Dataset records
----

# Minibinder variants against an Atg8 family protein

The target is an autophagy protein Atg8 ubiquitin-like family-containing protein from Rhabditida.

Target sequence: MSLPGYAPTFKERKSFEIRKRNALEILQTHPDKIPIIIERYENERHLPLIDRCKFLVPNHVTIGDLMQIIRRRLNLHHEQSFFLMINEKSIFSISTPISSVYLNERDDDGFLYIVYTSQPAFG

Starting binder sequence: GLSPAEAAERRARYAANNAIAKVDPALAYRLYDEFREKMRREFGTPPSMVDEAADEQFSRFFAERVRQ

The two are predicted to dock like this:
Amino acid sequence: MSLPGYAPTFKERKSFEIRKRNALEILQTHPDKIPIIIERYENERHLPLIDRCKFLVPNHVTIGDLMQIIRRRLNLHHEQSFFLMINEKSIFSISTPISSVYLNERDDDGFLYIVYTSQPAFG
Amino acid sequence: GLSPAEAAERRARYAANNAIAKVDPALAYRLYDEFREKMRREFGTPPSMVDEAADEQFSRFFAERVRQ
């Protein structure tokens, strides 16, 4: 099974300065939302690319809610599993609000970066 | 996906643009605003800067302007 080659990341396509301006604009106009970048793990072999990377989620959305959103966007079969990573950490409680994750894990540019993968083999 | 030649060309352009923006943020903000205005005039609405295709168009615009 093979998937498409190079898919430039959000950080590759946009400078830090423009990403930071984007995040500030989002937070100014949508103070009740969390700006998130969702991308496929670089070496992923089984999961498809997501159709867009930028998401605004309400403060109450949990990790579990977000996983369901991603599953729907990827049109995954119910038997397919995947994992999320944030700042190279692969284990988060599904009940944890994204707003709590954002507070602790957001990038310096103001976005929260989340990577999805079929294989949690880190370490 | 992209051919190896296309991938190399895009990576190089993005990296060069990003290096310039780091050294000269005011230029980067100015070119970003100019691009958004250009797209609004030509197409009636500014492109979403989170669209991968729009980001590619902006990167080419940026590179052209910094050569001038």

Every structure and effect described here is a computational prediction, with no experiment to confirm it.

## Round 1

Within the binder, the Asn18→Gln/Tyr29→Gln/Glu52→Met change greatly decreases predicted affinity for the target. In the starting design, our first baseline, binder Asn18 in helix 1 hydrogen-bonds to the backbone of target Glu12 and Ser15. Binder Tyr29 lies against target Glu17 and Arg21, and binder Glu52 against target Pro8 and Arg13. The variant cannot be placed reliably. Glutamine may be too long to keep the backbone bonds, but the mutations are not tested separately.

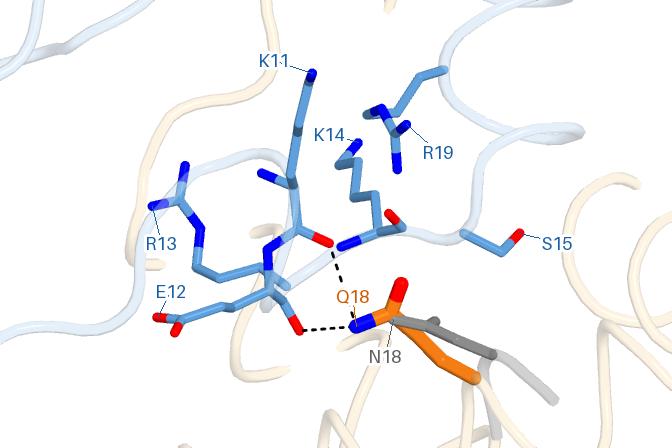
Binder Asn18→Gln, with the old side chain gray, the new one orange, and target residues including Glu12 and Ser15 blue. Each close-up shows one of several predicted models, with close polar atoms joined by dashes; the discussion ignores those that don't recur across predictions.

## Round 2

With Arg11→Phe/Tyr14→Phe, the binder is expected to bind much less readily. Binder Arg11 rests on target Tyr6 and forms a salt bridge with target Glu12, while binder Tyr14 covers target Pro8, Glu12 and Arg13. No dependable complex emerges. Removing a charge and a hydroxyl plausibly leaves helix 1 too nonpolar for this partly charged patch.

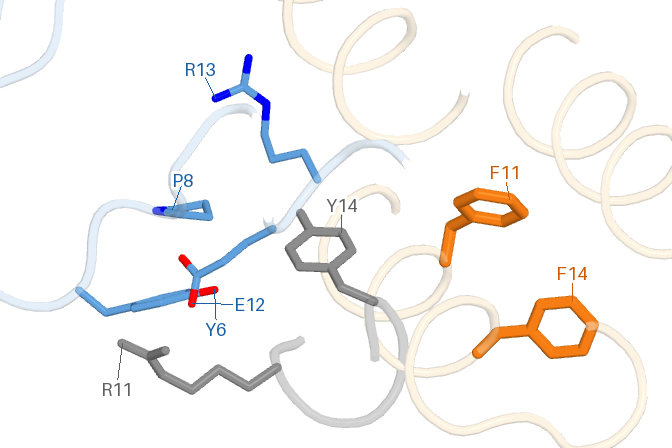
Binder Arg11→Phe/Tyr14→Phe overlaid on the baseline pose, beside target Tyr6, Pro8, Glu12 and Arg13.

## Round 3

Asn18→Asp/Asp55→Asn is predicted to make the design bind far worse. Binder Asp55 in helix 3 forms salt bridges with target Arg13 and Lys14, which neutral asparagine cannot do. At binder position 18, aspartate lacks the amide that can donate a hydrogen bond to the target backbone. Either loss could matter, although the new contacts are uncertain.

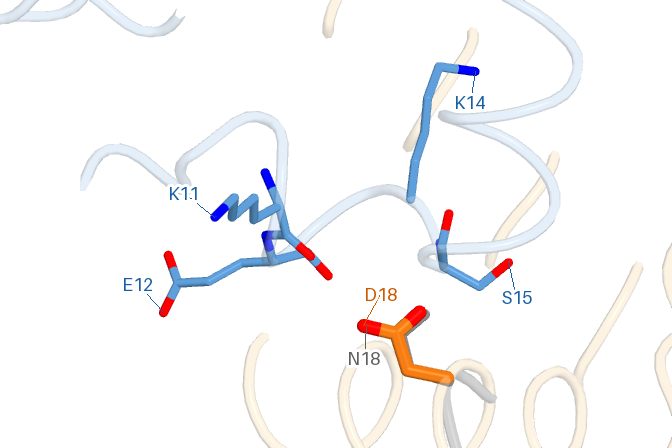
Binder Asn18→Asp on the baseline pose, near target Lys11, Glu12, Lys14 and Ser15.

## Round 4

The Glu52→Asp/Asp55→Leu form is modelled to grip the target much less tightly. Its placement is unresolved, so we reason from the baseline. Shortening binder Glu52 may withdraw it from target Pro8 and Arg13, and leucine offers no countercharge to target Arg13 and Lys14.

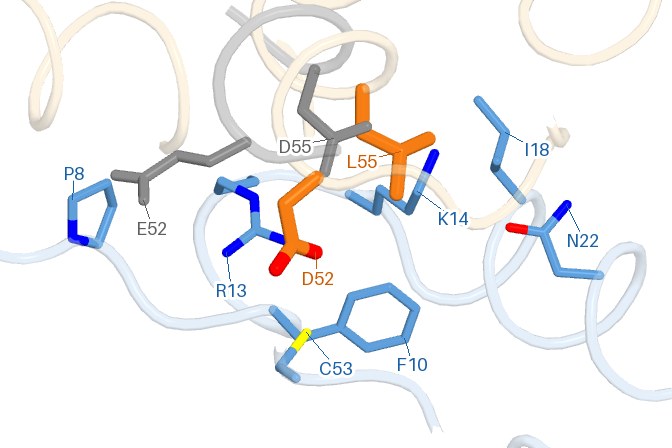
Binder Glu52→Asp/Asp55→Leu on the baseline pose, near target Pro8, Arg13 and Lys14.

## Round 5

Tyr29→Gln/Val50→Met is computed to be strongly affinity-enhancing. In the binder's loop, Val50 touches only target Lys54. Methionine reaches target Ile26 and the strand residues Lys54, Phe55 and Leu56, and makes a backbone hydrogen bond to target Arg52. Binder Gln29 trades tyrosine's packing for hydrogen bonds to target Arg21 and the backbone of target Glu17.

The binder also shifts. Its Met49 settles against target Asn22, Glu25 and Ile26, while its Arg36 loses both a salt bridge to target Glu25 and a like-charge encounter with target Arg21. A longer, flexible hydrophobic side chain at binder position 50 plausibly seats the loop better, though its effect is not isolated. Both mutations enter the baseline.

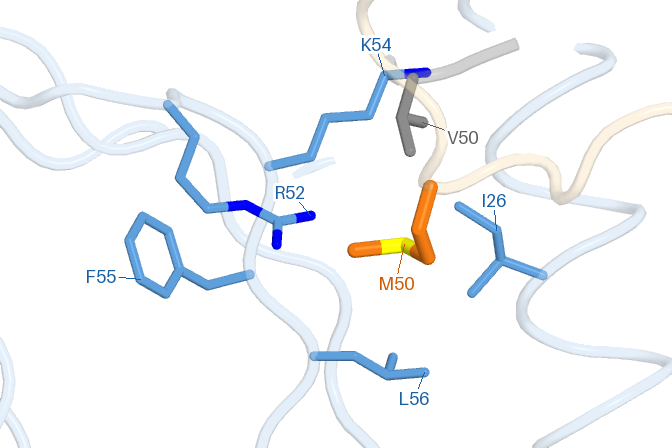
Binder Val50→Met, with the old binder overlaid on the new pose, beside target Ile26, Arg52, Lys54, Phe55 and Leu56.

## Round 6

----

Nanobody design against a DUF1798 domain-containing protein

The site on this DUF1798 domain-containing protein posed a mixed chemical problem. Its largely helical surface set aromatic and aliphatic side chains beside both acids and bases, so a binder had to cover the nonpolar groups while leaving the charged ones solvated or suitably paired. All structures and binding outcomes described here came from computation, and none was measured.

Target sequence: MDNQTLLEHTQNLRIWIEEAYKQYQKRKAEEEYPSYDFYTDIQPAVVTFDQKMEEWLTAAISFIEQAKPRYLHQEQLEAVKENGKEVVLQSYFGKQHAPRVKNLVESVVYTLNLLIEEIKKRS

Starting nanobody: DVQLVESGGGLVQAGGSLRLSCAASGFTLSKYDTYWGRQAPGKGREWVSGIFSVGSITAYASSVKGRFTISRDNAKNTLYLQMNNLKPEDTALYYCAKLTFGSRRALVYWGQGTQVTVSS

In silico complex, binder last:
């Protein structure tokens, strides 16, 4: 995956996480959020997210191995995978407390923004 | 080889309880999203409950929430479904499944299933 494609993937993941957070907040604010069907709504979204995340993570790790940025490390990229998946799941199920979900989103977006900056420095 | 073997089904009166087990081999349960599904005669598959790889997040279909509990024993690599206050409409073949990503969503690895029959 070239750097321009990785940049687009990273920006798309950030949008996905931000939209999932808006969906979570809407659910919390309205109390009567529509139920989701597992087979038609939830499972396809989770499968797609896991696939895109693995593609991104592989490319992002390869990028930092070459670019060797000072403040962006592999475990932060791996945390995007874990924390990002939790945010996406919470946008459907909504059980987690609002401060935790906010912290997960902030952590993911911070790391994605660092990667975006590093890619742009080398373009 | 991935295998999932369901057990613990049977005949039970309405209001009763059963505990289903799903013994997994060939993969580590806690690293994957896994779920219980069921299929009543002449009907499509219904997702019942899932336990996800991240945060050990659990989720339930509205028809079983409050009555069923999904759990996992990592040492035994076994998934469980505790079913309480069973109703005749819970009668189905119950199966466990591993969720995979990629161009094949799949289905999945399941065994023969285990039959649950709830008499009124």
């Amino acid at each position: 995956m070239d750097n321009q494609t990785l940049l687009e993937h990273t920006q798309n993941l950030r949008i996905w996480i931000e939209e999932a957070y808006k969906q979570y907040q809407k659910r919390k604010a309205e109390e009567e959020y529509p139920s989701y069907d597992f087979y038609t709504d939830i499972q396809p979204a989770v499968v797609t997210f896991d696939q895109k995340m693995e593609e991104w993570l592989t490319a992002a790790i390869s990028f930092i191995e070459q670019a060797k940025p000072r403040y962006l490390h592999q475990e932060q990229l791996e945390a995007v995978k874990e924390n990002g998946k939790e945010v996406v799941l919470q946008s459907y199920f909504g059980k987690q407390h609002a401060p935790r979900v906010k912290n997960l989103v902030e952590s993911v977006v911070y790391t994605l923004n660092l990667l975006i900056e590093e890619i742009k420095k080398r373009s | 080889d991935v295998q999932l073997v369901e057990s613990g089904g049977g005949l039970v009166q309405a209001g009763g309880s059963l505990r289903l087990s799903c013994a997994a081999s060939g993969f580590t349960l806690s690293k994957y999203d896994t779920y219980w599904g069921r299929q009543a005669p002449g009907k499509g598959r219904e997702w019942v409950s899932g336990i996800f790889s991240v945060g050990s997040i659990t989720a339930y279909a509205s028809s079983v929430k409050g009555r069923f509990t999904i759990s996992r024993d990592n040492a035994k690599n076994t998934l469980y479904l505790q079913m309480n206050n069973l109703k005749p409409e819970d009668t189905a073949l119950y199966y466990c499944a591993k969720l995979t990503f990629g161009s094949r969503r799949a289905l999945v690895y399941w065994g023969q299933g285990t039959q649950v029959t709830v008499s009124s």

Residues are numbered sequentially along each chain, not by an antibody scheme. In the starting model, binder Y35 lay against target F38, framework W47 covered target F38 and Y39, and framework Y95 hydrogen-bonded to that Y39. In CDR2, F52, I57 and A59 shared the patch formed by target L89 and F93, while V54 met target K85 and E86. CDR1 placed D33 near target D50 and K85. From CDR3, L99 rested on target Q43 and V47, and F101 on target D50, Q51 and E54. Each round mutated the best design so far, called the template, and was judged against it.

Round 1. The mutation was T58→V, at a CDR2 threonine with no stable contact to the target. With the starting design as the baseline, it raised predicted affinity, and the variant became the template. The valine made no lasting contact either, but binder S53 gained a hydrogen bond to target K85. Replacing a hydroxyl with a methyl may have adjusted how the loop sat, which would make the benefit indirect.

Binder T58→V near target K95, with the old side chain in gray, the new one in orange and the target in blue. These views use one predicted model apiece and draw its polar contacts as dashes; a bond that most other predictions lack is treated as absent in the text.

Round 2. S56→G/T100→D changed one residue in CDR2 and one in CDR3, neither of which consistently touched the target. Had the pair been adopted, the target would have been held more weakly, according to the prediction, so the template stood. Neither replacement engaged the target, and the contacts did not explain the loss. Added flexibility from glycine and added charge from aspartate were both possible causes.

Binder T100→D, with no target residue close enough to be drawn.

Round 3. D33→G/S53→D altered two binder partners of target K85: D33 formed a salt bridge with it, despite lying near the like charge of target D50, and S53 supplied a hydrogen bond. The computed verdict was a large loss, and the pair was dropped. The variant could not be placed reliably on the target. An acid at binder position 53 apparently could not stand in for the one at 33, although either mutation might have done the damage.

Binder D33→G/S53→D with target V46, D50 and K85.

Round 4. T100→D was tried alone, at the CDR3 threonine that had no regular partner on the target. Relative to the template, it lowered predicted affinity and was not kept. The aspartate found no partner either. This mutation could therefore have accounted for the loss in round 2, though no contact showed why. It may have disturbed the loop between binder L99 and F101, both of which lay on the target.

----

— What is needed —
Every line in the records above with the string "close" in it should be shown.

— Task result —
Binder Asn18→Gln, with the old side chain gray, the new one orange, and target residues including Glu12 and Ser15 blue. Each close-up shows one of several predicted models, with close polar atoms joined by dashes; the discussion ignores those that don't recur across predictions.
Binder T100→D, with no target residue close enough to be drawn.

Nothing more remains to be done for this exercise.